# [EXERCISE DESCRIPTION]
Report all lines from the entries below in which "recognition" appears.

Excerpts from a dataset
┄┄┄┄┄┄┄┄┄┄

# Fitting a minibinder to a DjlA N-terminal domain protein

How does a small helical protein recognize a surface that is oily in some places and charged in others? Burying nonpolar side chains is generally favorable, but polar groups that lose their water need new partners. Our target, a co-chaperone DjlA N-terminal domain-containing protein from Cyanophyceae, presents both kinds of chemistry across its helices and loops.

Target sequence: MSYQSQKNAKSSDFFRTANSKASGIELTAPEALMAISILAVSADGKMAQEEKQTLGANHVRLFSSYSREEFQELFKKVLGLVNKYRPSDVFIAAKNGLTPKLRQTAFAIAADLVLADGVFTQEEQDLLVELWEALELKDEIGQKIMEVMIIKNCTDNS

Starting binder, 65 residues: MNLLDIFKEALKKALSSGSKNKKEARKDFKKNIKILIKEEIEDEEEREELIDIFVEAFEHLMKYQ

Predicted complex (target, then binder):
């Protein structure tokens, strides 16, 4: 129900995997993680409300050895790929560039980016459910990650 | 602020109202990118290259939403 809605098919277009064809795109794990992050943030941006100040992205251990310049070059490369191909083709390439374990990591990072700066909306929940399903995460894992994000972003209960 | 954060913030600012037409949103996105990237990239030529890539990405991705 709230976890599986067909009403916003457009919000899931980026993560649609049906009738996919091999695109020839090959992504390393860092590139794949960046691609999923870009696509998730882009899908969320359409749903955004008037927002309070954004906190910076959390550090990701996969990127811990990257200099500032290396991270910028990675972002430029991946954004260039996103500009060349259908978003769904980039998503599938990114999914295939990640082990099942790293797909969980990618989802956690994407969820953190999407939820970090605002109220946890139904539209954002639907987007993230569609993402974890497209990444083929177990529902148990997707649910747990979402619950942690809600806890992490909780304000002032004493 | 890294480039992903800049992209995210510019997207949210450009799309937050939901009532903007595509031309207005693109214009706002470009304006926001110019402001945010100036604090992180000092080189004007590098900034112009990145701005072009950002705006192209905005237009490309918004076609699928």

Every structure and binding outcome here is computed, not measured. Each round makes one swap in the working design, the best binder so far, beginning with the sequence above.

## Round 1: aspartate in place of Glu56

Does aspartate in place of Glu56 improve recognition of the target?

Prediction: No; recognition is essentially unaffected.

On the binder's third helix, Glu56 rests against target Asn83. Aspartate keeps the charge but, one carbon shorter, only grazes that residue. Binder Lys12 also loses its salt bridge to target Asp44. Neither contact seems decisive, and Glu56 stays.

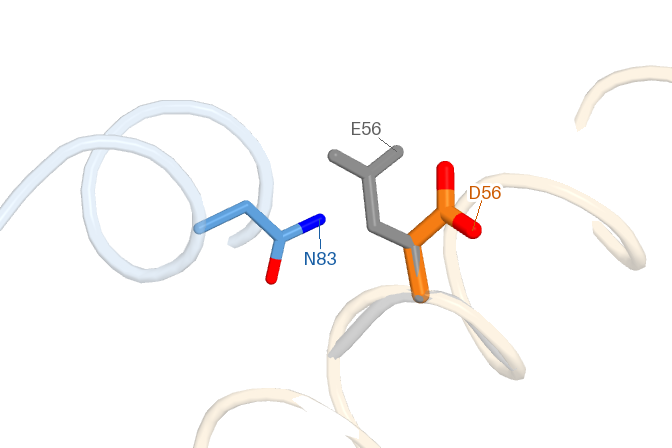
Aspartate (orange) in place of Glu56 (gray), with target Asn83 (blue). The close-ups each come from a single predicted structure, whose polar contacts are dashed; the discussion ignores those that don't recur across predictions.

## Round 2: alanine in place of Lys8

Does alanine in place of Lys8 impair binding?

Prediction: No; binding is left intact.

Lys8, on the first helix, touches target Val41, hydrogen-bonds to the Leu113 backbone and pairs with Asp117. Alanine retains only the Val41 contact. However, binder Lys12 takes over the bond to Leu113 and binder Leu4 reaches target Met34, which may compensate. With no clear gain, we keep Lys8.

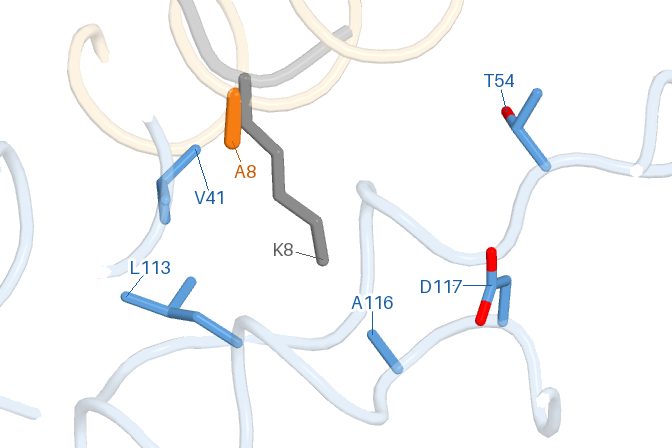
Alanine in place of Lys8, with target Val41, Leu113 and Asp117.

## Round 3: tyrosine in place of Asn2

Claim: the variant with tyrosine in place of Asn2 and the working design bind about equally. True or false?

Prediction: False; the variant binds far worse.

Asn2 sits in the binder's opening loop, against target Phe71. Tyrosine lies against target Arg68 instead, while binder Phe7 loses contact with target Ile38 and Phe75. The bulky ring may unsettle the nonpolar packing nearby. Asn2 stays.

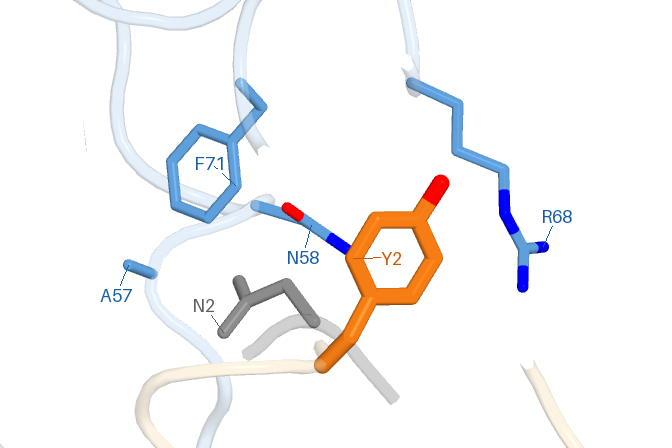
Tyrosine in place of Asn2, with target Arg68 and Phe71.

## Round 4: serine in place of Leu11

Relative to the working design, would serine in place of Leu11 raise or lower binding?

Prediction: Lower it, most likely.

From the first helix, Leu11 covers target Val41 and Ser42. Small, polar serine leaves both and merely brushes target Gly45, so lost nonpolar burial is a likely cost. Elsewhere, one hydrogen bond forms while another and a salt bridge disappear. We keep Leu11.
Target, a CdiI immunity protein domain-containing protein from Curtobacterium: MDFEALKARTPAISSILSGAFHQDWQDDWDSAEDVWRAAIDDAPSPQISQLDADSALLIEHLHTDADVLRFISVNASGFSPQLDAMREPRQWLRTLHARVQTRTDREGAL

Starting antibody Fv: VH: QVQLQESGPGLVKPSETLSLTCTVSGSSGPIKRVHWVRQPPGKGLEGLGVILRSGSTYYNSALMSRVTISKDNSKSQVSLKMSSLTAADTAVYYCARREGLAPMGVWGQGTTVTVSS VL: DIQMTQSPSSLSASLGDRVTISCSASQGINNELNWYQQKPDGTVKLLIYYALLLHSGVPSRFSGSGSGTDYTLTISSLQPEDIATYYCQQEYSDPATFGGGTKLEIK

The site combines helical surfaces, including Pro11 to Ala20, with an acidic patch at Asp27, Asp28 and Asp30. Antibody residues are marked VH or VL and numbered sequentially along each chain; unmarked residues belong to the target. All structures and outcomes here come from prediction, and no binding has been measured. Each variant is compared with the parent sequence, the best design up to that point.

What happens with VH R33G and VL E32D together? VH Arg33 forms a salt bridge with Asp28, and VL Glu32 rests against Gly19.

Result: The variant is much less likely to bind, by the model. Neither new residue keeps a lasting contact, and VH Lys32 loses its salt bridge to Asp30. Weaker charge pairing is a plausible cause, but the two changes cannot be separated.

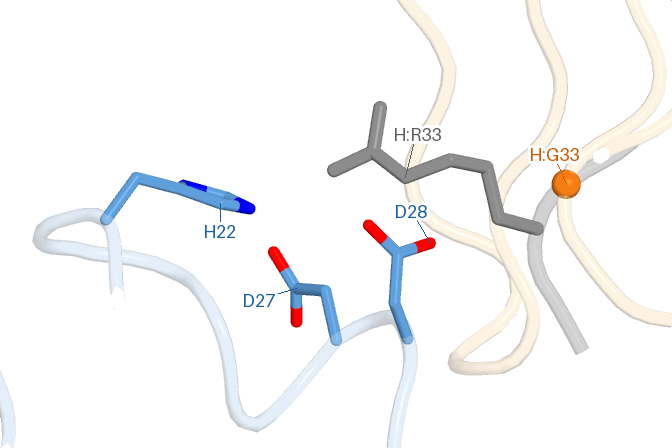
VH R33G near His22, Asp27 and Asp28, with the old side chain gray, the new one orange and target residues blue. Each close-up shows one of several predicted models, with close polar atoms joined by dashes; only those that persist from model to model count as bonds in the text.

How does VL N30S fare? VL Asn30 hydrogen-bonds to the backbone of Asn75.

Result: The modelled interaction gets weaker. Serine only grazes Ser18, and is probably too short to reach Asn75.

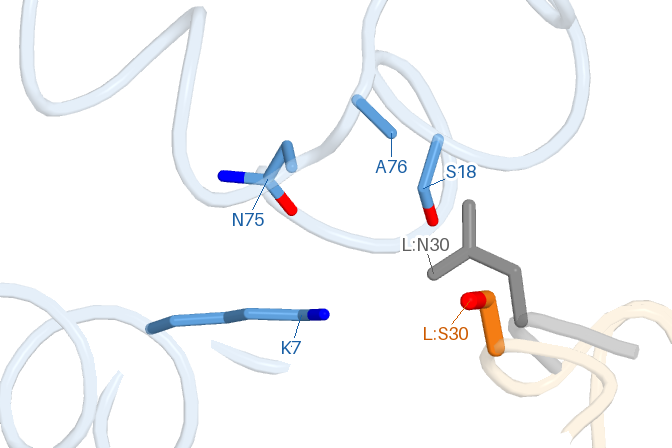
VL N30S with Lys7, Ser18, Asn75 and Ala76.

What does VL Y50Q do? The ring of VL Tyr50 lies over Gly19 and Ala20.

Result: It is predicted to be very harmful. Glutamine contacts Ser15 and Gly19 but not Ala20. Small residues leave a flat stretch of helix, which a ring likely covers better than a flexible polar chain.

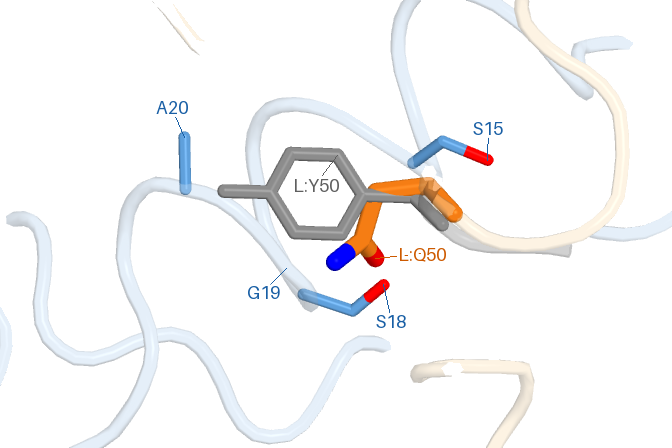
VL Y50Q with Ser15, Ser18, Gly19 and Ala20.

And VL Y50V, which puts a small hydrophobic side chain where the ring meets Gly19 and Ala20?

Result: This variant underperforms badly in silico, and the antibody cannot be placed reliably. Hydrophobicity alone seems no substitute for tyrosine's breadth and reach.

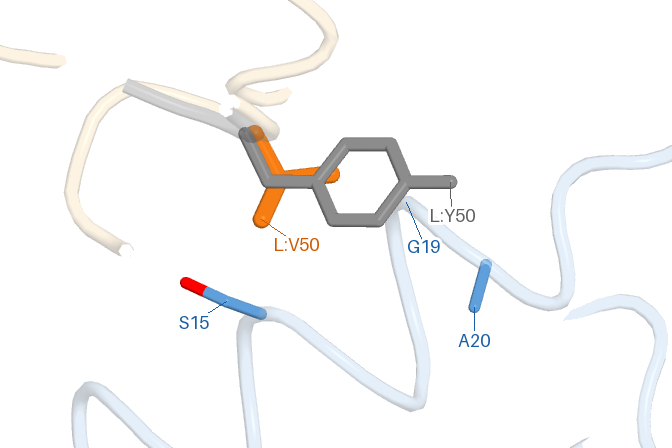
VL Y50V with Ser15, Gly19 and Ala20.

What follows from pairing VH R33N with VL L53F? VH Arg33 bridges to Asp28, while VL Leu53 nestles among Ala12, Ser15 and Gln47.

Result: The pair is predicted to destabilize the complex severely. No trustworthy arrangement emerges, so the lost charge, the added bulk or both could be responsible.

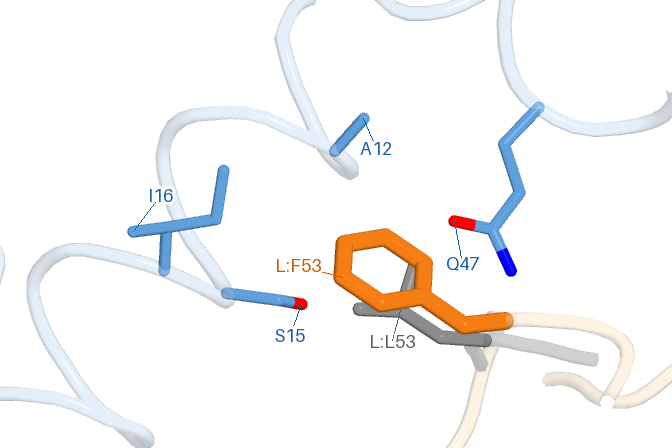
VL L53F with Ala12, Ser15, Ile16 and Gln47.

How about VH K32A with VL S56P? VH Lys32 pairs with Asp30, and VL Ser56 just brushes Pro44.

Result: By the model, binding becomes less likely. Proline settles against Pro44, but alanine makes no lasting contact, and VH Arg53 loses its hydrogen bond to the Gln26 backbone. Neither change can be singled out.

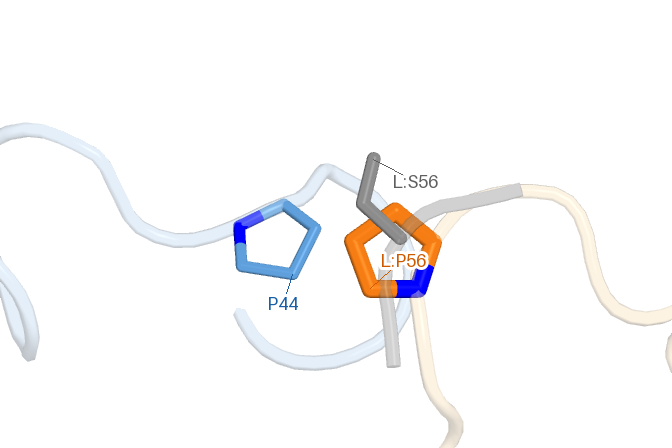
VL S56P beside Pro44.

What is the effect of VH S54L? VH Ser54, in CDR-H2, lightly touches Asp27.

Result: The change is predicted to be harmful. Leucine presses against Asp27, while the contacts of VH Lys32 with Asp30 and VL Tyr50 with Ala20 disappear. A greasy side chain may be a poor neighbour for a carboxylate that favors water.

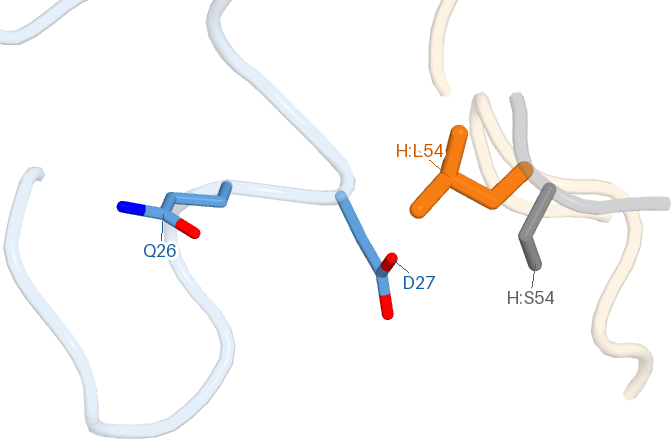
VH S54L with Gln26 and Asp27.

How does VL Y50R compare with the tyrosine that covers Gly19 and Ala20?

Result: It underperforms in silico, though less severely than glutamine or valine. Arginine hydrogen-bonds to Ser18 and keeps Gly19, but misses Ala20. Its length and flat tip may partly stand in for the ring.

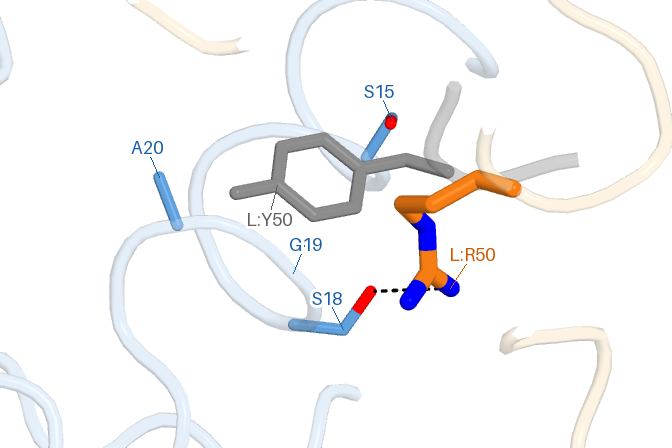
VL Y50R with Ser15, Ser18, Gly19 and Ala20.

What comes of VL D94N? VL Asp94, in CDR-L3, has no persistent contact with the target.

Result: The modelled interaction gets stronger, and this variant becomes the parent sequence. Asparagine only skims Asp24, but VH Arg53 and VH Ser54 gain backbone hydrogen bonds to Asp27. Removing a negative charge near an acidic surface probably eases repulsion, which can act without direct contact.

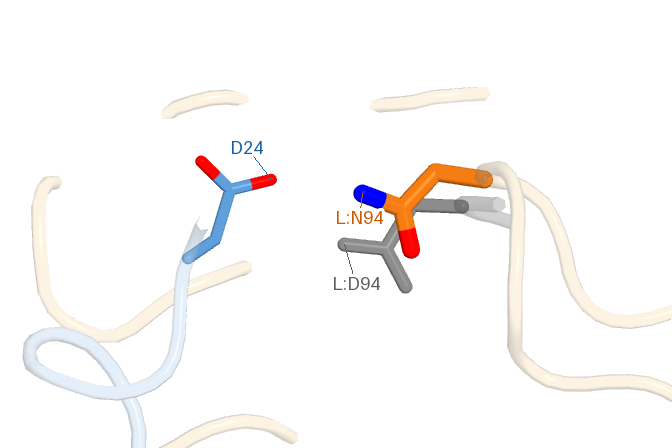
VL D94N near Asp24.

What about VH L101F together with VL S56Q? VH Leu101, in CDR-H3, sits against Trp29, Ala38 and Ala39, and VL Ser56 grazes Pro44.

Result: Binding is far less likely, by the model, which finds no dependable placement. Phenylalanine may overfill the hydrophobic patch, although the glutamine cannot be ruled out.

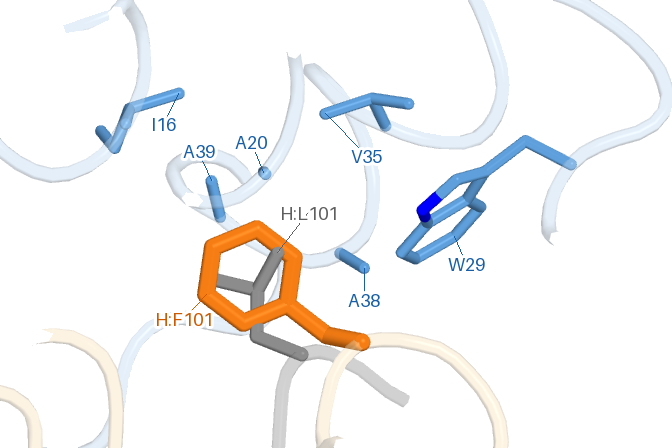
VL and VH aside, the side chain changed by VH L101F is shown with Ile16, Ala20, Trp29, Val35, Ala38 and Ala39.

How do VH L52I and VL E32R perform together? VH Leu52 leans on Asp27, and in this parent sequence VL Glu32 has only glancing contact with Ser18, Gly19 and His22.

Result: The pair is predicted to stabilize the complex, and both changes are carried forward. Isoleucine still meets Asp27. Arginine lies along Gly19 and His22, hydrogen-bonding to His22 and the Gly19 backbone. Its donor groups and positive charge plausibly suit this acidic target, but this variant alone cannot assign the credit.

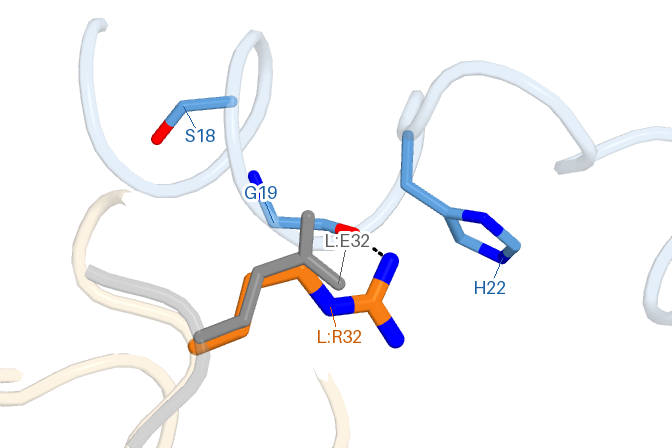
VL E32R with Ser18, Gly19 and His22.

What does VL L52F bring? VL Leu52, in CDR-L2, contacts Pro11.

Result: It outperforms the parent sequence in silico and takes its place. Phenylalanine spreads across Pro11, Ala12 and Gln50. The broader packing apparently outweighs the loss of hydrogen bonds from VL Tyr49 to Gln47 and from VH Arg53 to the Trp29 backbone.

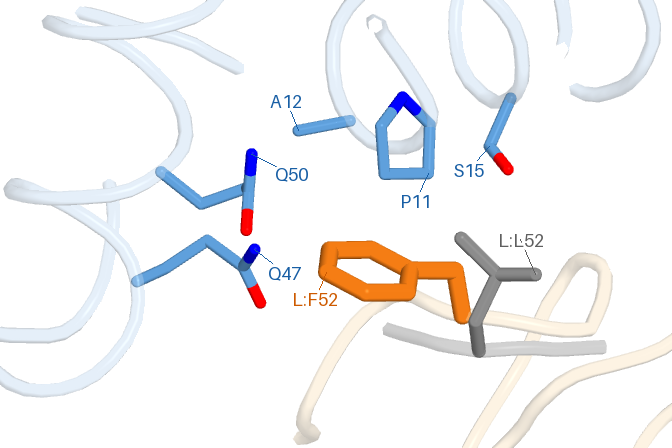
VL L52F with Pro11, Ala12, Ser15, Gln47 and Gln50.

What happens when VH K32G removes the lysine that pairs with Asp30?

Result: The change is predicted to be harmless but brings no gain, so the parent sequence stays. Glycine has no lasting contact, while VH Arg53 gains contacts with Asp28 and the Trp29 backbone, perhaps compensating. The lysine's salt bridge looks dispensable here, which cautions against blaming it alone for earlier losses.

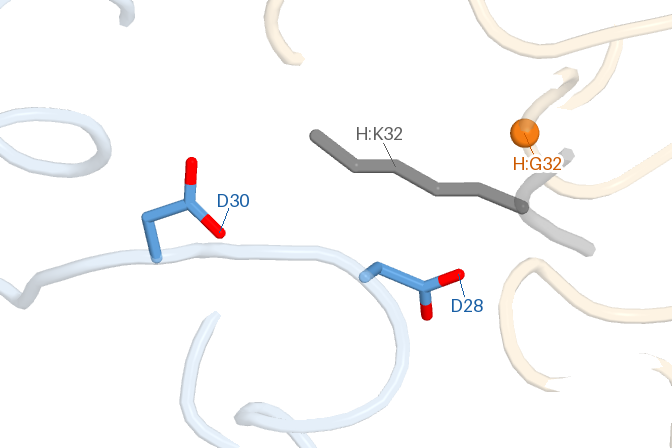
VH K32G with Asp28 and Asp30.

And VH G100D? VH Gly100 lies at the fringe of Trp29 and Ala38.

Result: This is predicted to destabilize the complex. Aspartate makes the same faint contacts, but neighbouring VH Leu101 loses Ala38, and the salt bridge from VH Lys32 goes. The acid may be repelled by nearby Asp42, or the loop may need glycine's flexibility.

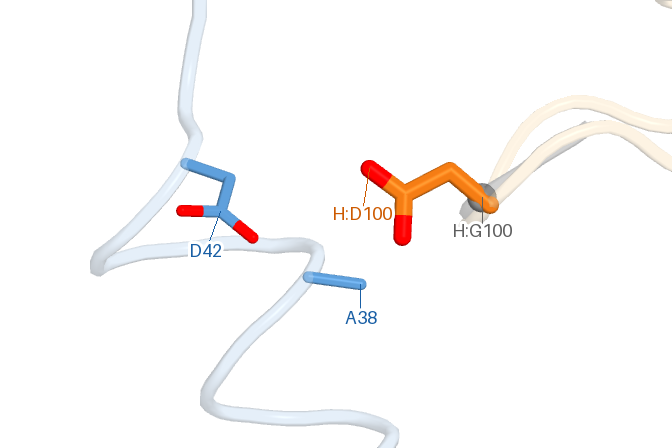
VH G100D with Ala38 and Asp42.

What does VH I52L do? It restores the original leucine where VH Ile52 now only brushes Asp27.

┄┄┄┄┄┄┄┄┄┄

# [TASK ANSWER]
Does aspartate in place of Glu56 improve recognition of the target?
Prediction: No; recognition is essentially unaffected.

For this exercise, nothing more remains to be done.